Using the entries that follow, state how many lines contain "while", with no other words.

Stored dataset items:

━━━━━━━━━━

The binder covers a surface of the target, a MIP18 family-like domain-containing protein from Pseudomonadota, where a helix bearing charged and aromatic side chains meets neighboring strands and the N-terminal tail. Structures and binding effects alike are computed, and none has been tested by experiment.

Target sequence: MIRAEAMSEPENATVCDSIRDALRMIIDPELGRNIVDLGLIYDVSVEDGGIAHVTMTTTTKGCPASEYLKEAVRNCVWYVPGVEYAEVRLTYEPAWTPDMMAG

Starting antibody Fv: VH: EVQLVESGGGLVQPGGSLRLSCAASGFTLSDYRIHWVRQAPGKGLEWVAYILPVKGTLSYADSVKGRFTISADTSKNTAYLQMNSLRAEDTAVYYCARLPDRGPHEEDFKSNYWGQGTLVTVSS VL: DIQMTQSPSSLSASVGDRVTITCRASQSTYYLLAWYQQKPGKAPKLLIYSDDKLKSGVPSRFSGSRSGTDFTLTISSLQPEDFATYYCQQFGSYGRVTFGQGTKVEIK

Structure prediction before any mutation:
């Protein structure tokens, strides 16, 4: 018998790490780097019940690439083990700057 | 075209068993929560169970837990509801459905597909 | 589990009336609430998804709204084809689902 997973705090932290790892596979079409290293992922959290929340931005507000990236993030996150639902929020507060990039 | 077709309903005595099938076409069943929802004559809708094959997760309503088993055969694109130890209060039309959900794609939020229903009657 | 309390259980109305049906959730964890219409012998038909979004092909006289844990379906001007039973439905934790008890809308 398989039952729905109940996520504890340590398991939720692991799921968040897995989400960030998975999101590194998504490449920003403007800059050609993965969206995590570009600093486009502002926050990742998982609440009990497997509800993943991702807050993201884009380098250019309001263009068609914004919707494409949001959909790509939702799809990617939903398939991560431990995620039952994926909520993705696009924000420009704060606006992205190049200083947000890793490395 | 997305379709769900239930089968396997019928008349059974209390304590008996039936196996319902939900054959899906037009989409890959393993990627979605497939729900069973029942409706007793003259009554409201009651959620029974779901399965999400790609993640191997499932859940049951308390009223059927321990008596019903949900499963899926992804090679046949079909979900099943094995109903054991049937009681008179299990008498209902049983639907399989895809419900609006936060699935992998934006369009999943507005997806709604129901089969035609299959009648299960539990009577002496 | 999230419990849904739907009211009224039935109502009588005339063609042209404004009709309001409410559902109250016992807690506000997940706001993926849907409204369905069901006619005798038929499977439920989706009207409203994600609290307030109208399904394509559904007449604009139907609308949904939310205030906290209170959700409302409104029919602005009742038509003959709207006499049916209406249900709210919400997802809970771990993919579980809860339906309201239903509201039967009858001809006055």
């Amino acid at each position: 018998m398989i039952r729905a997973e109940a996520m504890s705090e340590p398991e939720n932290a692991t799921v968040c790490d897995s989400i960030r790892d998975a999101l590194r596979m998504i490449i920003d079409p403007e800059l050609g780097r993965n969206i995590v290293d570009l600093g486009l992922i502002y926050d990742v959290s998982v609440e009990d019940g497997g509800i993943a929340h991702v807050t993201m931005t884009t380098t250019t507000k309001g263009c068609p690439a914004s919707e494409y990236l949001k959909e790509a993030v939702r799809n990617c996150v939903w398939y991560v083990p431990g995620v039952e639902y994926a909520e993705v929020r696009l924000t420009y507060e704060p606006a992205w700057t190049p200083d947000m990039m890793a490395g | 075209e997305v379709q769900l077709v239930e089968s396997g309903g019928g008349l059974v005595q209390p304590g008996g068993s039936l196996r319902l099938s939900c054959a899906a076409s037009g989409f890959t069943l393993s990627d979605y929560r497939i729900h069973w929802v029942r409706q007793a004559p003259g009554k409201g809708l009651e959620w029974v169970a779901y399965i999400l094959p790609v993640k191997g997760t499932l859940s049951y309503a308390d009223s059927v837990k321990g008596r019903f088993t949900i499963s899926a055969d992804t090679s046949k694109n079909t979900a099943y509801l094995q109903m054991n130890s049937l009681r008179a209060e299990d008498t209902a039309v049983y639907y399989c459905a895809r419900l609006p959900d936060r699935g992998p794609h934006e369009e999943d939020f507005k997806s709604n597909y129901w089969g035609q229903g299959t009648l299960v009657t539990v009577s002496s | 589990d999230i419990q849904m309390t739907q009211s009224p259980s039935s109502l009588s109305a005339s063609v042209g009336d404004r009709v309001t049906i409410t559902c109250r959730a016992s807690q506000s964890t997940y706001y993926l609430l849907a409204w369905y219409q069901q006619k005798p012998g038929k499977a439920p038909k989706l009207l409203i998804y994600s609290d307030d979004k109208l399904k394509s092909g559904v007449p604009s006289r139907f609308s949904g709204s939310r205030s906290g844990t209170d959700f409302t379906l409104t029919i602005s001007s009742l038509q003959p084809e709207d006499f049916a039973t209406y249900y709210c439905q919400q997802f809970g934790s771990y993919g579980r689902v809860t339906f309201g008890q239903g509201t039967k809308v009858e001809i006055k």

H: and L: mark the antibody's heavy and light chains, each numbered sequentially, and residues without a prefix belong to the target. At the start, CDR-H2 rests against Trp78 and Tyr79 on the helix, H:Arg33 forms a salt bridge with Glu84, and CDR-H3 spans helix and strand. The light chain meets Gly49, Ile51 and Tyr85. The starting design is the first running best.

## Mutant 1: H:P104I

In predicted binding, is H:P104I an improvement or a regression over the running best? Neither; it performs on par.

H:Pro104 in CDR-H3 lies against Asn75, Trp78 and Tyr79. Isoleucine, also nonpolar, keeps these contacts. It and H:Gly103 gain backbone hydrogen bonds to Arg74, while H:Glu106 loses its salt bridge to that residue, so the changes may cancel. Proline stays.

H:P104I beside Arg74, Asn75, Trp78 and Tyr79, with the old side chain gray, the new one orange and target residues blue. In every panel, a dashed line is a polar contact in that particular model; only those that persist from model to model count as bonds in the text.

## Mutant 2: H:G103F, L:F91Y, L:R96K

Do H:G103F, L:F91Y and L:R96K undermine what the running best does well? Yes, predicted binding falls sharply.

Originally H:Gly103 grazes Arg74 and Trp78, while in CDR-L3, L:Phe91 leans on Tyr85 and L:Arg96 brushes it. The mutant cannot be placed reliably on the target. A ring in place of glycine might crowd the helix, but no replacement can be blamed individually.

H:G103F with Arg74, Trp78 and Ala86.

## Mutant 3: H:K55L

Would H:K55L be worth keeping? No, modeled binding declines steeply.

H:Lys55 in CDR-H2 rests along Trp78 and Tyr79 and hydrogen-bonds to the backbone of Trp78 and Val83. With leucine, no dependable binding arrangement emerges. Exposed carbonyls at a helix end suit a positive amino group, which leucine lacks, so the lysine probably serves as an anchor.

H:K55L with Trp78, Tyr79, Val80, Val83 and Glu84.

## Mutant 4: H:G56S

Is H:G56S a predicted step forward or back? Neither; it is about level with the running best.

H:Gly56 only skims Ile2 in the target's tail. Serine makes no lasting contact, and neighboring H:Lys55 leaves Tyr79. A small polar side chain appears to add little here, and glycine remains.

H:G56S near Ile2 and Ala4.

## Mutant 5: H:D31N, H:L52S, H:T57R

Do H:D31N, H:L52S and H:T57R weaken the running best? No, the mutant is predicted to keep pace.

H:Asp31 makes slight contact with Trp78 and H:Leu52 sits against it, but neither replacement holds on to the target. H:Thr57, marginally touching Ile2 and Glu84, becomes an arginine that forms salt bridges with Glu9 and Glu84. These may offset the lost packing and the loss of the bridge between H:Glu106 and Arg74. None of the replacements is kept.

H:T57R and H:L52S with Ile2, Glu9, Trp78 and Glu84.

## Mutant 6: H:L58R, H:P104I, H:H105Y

━━━━━━━━━━

Final answer
2